During a subsequent search of Cooper’s residence, detectives seized cocaine, drug packaging materials and a firearm, according to the arrest affidavit. Detectives alleged the cocaine was obtained from Figueroa.
Figueroa also utilized a concealed compartment, or void, in the rear of the Honda Odyssey to conceal drugs. A state police trooper trained to identify such altered vehicle compartments searched the vehicle and discovered two bags of fentanyl, nearly 200 grams, and a Glock .40-caliber firearm.
Officials said the fentanyl seized could have been divided into 6,600 doses on the street.
Searches also were conducted at other residences in Montgomery, Berks and Lehigh counties and resulted in the seizure of drugs, seven firearms and $34,000 cash, court papers indicate.
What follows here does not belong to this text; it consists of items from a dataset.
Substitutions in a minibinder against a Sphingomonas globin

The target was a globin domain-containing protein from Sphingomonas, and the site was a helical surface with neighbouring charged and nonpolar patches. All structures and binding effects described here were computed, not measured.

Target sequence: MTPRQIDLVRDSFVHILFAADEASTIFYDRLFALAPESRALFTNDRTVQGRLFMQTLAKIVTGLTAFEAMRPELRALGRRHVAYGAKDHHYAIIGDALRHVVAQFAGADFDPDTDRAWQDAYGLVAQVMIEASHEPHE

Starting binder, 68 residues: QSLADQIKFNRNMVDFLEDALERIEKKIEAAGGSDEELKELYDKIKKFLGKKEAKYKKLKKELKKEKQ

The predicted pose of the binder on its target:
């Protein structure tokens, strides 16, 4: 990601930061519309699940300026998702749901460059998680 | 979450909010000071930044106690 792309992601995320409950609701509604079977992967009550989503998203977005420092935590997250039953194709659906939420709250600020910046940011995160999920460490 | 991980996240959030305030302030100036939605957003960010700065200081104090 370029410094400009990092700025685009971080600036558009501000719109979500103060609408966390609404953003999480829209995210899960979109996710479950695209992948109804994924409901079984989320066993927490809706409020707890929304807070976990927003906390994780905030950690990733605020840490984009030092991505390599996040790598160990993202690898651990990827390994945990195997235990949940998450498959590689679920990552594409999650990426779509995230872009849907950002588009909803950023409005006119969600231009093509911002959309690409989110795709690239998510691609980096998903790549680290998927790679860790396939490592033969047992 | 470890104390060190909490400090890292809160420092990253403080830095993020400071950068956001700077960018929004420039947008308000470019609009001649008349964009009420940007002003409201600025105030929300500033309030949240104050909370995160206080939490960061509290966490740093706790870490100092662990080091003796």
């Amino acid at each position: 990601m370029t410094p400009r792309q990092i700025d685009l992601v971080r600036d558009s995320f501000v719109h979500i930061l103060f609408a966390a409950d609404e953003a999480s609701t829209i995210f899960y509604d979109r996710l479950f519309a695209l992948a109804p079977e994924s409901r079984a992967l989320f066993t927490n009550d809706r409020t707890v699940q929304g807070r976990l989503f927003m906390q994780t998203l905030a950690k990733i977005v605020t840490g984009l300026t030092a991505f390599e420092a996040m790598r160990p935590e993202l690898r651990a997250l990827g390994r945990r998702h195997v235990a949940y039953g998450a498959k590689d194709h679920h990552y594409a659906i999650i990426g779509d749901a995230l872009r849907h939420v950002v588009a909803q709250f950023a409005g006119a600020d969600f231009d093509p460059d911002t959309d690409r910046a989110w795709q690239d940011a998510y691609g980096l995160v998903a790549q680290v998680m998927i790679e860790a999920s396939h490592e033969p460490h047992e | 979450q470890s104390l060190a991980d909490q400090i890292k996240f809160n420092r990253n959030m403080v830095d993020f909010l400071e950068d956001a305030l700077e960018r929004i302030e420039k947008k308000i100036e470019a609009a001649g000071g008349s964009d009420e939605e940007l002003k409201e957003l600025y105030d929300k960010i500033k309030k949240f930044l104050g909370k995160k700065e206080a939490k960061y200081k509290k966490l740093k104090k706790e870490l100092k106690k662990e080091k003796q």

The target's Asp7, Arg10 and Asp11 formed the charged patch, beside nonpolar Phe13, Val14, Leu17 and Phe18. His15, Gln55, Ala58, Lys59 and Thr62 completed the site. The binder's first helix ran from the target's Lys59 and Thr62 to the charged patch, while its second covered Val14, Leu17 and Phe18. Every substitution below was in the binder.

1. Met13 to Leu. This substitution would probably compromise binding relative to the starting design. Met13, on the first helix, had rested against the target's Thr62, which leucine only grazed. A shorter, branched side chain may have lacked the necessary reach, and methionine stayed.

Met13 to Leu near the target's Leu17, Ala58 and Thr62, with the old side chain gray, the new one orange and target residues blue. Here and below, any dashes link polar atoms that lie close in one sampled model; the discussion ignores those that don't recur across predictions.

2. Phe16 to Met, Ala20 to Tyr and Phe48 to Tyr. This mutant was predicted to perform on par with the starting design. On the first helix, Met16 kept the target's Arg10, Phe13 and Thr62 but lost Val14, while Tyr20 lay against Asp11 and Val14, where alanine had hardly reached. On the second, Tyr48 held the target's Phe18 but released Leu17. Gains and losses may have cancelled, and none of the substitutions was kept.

The arrests were the culmination of a joint investigation by authorities from Montgomery, Berks and Lehigh counties, as well as the Federal Bureau of Investigation and the Pennsylvania Office of the Attorney General and Pennsylvania State Police.
Miguel A. “Migz” Figueroa Jr., 34, of Reading, was sentenced in Montgomery County Court to 18 to 40 years in state prison after he pleaded guilty to drug-related charges in connection with his role as the supplier of drugs in a corrupt organization that distributed drugs in Montgomery, Berks and Lehigh counties.